**Aim of the task**
Two lines below mark the span: the one containing "# Editing a" and the one containing "Co-folded model of". Set down both, plus every line between, exactly as they stand, and nothing else.

Records from a data source
****************************************
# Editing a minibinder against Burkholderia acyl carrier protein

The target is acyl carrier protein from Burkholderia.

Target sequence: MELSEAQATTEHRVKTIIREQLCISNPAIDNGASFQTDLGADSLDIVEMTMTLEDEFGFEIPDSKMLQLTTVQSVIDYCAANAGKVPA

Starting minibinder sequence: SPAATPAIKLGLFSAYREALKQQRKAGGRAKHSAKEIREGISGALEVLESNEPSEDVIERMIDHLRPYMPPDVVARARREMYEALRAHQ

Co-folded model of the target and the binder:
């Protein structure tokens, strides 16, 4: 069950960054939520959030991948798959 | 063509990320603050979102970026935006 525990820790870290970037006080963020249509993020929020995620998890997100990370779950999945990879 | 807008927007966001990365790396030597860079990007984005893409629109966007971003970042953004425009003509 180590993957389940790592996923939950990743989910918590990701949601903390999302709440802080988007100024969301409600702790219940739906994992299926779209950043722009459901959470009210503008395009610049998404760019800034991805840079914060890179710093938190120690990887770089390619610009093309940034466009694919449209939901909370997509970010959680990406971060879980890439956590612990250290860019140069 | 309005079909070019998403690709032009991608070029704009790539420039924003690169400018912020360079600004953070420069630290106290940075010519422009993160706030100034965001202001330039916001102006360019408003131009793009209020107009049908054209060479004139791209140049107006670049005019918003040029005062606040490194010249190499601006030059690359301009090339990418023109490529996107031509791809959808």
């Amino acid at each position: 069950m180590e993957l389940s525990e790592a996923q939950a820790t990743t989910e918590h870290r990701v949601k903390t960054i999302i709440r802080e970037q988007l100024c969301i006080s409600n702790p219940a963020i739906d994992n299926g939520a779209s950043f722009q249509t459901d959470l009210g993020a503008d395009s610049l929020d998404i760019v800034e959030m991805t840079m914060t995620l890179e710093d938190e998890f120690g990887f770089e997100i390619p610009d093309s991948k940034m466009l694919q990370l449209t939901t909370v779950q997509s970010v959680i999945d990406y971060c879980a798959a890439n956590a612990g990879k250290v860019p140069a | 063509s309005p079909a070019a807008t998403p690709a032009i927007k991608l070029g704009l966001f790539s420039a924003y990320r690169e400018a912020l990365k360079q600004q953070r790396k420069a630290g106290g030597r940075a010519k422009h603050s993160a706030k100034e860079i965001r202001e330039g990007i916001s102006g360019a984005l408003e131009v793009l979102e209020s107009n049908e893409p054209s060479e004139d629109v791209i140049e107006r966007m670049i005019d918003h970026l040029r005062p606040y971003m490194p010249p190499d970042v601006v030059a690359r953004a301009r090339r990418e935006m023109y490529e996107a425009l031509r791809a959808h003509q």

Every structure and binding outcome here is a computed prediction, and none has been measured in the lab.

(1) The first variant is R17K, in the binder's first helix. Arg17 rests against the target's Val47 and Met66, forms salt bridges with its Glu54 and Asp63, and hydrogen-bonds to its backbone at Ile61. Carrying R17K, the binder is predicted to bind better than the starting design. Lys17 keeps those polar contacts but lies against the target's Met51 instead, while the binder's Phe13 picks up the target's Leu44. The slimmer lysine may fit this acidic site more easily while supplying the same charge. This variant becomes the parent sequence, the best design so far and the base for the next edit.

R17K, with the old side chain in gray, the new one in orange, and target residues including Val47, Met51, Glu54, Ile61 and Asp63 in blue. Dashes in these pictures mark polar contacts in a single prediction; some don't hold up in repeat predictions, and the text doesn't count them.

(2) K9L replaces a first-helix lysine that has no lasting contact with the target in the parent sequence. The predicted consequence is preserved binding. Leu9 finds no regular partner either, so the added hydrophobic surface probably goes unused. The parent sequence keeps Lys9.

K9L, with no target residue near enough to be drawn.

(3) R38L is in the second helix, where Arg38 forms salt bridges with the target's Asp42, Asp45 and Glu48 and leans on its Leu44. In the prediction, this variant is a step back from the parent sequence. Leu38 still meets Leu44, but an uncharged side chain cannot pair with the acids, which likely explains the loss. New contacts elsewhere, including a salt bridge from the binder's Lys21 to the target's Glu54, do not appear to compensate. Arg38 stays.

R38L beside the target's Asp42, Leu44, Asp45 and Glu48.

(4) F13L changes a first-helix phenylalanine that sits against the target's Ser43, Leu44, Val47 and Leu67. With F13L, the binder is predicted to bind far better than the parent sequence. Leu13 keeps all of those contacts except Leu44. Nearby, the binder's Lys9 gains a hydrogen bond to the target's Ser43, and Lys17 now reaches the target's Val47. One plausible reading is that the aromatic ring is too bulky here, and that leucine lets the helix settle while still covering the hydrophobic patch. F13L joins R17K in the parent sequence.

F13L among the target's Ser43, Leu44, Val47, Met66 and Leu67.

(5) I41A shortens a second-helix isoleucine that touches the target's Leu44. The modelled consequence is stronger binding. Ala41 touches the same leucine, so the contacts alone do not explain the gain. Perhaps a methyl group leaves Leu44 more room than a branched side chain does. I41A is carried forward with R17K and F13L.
****************************************
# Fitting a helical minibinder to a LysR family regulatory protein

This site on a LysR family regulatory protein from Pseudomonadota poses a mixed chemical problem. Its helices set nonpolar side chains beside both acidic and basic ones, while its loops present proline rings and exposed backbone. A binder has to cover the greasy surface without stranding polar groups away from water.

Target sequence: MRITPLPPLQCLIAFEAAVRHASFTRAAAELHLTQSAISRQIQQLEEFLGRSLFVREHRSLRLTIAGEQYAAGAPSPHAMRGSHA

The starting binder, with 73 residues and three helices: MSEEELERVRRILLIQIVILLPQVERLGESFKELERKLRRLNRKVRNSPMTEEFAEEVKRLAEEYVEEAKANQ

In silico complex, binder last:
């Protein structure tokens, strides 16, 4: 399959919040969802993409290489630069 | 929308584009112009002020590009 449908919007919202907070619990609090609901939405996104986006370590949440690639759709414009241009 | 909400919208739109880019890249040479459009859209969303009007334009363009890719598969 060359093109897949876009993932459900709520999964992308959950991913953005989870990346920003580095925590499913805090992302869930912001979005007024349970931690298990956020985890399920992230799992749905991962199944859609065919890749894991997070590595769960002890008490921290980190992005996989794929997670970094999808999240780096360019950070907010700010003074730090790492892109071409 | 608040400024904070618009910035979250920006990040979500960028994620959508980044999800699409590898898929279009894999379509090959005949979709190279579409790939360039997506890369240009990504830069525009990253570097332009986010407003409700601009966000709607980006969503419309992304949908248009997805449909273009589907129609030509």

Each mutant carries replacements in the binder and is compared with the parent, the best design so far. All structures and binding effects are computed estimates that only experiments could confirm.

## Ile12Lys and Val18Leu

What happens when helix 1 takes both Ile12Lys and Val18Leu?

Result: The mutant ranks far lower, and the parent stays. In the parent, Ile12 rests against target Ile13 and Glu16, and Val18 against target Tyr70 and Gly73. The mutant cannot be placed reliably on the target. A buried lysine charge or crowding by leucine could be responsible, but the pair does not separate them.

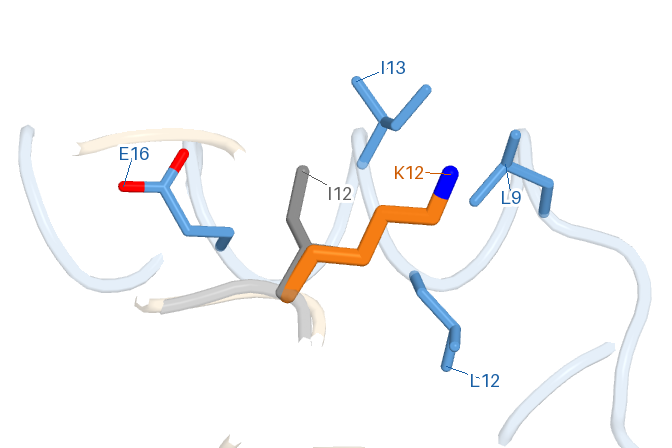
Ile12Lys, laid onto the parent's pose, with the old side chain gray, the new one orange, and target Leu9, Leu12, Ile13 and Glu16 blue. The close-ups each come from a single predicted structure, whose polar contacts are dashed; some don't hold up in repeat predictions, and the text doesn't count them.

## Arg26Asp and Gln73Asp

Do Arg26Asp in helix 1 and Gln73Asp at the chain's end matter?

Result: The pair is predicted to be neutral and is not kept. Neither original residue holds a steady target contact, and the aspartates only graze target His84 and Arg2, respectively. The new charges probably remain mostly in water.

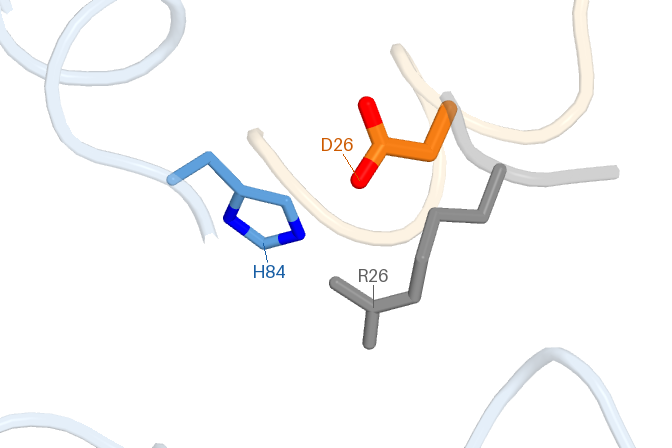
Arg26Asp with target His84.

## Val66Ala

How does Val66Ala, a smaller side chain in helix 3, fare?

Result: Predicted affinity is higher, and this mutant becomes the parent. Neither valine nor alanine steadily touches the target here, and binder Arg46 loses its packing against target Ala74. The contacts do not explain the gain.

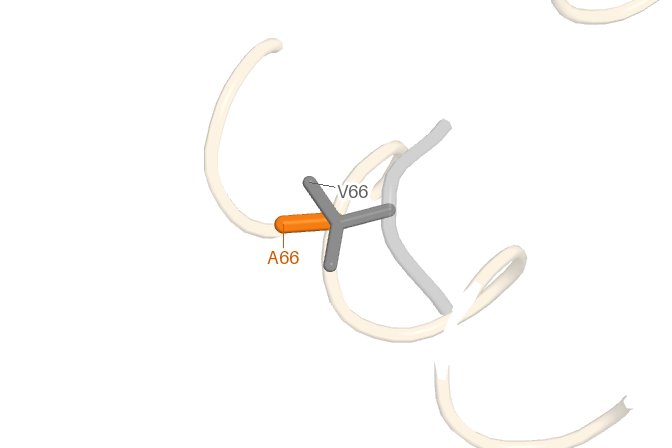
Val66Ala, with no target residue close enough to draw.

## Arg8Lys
****************************************
**Output for this task**
# Editing a minibinder against Burkholderia acyl carrier protein

The target is acyl carrier protein from Burkholderia.

Target sequence: MELSEAQATTEHRVKTIIREQLCISNPAIDNGASFQTDLGADSLDIVEMTMTLEDEFGFEIPDSKMLQLTTVQSVIDYCAANAGKVPA

Starting minibinder sequence: SPAATPAIKLGLFSAYREALKQQRKAGGRAKHSAKEIREGISGALEVLESNEPSEDVIERMIDHLRPYMPPDVVARARREMYEALRAHQ

Co-folded model of the target and the binder:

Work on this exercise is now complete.